In my post this morning about new rules for WV’s renewable energy credit certification at the PSC, I noted that FirstEnergy wants to keep existing laws that require small solar producers to buy extra equipment to meter their electricity production. Solar power producers report their production figures to state authorities because the renewable energy credits they sell are based on production. Generators are paid a certain amount per megawatt hour or 1000 kilowatt hours. In states that have real markets, unlike WV which has none, one of these megawatt hours is referred to as a solar renewable energy credit or SREC.
So FirstEnergy wants to force WV producers to buy special meters, when their inverters come equipped with meters from the factory. FirstEnergy apparently thinks revenue quality meters, like the electric meter on your house, are more accurate than the factory meters on solar power inverters.
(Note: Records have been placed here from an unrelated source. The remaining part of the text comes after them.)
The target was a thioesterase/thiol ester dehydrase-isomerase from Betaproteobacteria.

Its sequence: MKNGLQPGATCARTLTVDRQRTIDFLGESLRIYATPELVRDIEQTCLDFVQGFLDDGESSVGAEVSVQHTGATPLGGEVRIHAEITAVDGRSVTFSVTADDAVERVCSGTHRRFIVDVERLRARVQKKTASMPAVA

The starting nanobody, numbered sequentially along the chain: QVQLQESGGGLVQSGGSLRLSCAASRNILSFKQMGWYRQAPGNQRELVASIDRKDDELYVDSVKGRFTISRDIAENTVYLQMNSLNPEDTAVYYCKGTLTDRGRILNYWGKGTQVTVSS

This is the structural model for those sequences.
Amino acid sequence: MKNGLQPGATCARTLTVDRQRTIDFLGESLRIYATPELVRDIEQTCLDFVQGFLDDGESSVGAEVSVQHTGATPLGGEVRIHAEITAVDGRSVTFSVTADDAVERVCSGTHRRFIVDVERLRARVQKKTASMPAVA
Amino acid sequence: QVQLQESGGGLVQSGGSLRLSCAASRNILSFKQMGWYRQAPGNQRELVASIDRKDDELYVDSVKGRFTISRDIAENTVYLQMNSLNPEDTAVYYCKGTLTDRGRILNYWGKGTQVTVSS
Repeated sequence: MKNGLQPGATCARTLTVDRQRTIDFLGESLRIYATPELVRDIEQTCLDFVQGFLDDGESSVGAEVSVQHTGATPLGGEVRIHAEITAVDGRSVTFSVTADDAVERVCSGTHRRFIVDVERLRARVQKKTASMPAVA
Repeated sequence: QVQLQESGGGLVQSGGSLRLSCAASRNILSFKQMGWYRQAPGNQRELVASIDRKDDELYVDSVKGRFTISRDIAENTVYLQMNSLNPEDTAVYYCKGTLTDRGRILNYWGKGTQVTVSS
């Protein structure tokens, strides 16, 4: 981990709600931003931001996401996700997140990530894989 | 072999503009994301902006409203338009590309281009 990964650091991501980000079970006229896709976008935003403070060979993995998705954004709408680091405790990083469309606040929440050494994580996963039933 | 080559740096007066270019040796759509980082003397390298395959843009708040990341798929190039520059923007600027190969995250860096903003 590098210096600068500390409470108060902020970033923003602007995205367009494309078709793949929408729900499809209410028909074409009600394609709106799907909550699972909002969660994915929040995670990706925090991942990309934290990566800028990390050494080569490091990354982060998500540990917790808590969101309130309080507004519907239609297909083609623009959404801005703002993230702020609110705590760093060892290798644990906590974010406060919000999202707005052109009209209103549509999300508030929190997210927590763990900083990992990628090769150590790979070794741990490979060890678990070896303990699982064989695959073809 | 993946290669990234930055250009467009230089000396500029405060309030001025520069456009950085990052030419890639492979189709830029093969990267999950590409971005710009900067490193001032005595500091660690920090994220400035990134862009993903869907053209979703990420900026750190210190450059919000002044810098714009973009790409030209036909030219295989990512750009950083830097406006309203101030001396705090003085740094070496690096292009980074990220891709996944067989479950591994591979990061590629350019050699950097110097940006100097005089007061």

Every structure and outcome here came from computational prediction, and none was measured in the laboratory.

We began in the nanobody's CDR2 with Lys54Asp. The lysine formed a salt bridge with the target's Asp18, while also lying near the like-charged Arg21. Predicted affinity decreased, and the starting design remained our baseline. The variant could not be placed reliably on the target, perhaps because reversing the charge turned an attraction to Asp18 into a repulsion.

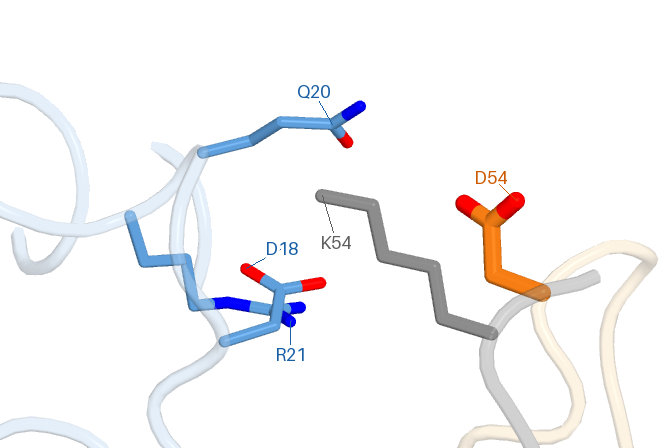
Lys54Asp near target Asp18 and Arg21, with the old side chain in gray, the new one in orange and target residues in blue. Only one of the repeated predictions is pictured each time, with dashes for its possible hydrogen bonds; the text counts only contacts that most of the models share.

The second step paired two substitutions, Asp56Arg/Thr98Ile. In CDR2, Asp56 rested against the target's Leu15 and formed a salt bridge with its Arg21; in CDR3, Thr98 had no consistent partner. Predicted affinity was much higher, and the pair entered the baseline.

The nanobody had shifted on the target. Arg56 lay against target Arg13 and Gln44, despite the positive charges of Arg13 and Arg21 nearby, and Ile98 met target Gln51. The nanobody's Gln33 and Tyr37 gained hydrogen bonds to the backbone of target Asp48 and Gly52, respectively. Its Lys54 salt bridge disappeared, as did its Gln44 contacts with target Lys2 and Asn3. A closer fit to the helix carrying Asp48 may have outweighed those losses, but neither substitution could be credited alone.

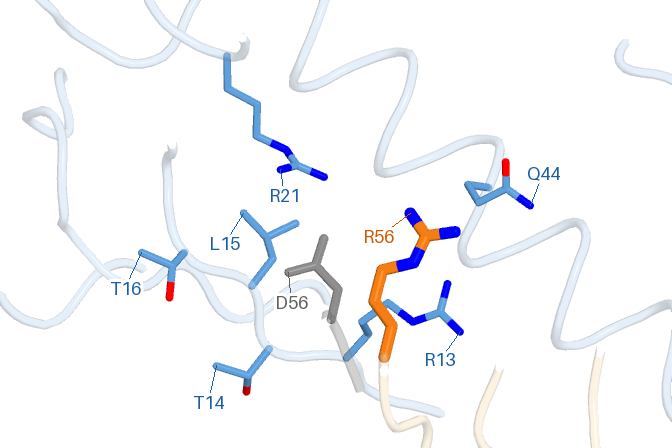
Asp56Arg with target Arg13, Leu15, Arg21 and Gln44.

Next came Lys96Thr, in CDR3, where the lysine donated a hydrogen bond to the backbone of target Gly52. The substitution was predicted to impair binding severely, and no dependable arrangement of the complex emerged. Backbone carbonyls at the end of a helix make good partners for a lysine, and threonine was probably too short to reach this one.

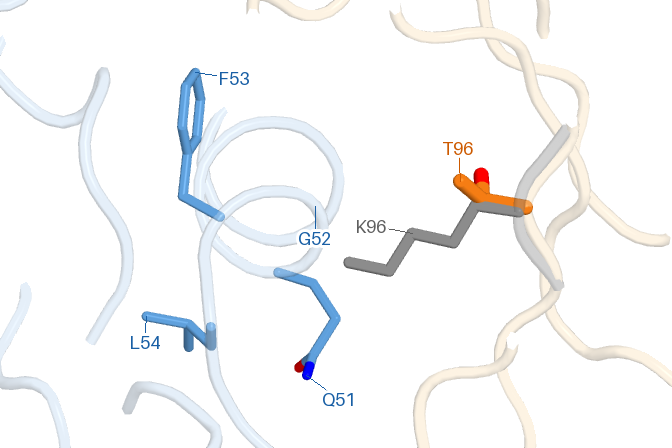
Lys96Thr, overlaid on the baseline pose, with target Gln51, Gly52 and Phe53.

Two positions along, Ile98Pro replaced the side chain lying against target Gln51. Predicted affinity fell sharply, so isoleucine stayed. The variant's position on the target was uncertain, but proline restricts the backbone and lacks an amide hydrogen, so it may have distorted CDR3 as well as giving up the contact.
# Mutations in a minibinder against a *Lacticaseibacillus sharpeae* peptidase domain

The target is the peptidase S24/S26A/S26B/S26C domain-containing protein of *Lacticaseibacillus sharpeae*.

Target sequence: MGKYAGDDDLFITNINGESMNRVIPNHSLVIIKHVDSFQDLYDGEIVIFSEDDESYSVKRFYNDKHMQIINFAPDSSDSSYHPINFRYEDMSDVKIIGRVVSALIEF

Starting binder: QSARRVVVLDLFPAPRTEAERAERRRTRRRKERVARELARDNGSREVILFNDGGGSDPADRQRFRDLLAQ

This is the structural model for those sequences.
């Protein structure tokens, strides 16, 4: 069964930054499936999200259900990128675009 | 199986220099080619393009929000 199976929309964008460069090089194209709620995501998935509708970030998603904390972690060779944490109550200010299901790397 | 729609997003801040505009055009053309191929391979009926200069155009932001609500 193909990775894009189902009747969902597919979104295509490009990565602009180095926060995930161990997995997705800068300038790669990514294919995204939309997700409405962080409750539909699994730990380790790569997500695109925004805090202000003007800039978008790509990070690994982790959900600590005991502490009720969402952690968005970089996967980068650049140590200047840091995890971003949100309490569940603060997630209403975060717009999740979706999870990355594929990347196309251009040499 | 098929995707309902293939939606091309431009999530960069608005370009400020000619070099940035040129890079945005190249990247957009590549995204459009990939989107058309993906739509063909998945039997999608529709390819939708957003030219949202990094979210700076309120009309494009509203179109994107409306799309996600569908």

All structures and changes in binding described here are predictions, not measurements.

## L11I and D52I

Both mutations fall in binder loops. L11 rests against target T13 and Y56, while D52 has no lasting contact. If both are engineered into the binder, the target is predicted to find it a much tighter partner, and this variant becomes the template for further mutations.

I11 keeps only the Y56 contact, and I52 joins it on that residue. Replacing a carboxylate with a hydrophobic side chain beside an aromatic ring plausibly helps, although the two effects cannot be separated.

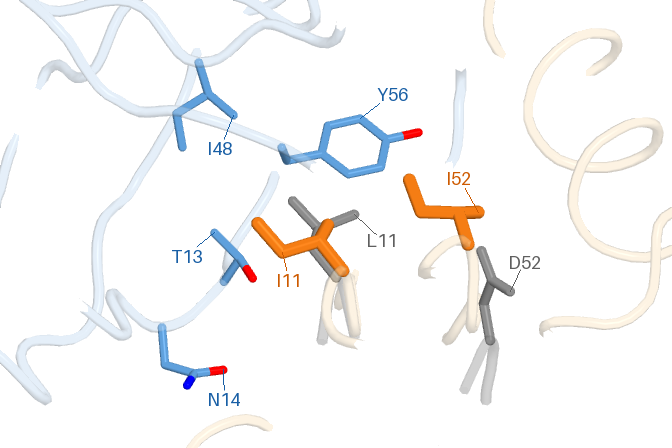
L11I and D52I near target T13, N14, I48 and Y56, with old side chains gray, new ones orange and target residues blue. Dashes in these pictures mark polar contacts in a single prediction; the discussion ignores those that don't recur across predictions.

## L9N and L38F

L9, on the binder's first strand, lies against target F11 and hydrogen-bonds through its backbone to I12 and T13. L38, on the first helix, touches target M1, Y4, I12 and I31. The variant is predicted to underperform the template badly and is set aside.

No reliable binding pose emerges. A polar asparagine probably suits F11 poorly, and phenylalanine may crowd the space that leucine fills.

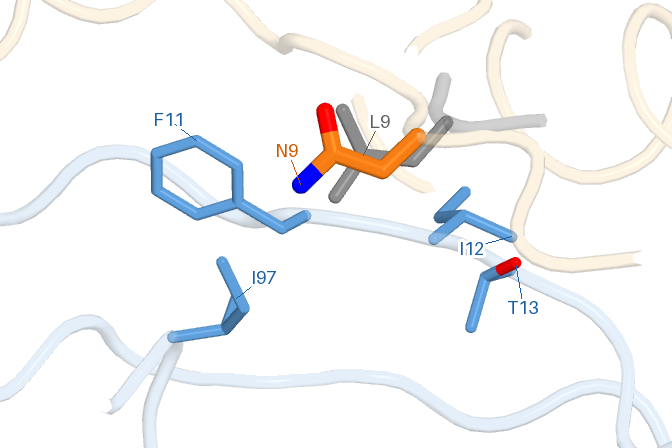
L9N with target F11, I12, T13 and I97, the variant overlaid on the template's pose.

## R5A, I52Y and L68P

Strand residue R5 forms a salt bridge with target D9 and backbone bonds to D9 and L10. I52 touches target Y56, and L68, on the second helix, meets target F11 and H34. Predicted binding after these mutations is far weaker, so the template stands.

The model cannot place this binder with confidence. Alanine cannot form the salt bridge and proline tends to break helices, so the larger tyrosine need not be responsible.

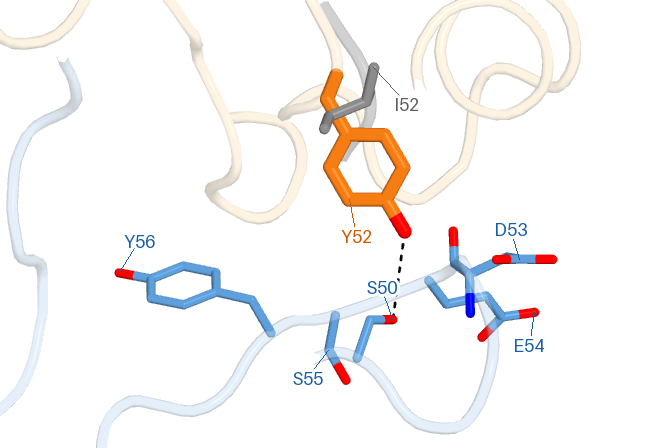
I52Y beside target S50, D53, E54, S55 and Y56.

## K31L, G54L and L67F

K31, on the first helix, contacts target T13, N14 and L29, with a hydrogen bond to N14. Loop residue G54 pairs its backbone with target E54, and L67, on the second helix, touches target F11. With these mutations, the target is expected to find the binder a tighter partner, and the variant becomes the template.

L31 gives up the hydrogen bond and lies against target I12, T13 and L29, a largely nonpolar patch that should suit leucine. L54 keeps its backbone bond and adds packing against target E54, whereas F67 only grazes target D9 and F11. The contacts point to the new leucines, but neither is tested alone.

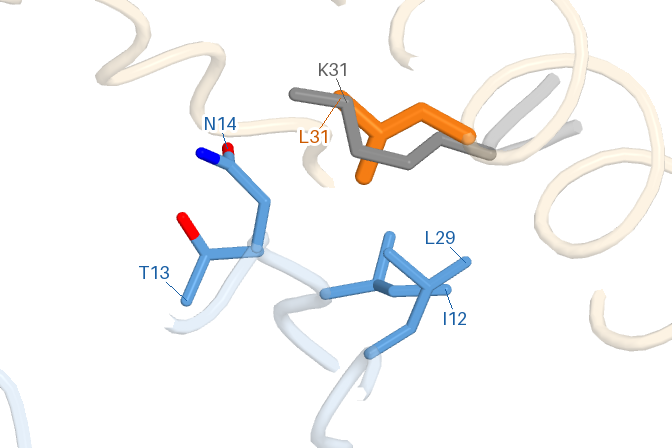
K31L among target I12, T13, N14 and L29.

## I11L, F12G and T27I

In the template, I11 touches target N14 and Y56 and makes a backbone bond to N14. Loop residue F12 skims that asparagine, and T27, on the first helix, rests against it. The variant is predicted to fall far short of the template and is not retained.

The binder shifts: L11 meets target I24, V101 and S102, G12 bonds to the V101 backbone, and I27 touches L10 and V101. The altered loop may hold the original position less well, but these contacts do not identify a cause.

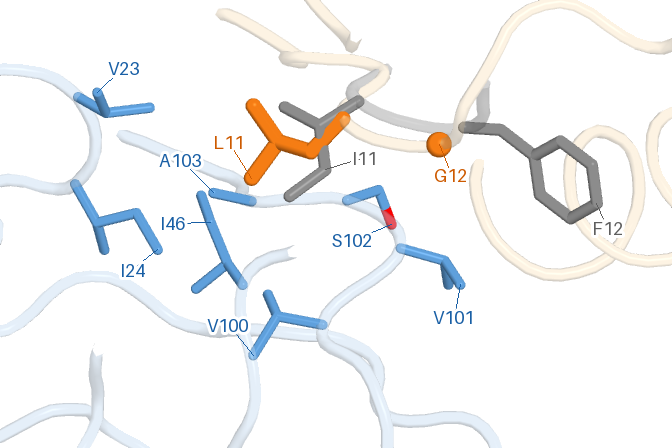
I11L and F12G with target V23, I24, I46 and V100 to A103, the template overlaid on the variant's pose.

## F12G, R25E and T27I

I know this is not true, because FirstEnergy replaced my mechanical electric meter with a “revenue quality” digital meter when I started net metering. FirstEnergy came back after a few months and replaced that meter because they said it was not accurate.
In WV, FirstEnergy wants to make solar power producers pay for redundant equipment to save a few kilowatt hours. In Ohio, however, FirstEnergy scammed that state’s renewable energy credit market with the credits the company generated and soaked OH rate payers for $130 million. And Ohio’s PSC, PUCO, has ruled that FirstEnergy only has to refund $43 million of it. That’s a good deal for FirstEnergy. In fact, you might even call it an incentive.
In my life, I have found that people who cheat tend to assume that everyone else is cheating. The people who run FirstEnergy think everyone is out to cheat the renewable energy credit system because they cheat on such a massive scale whenever they can.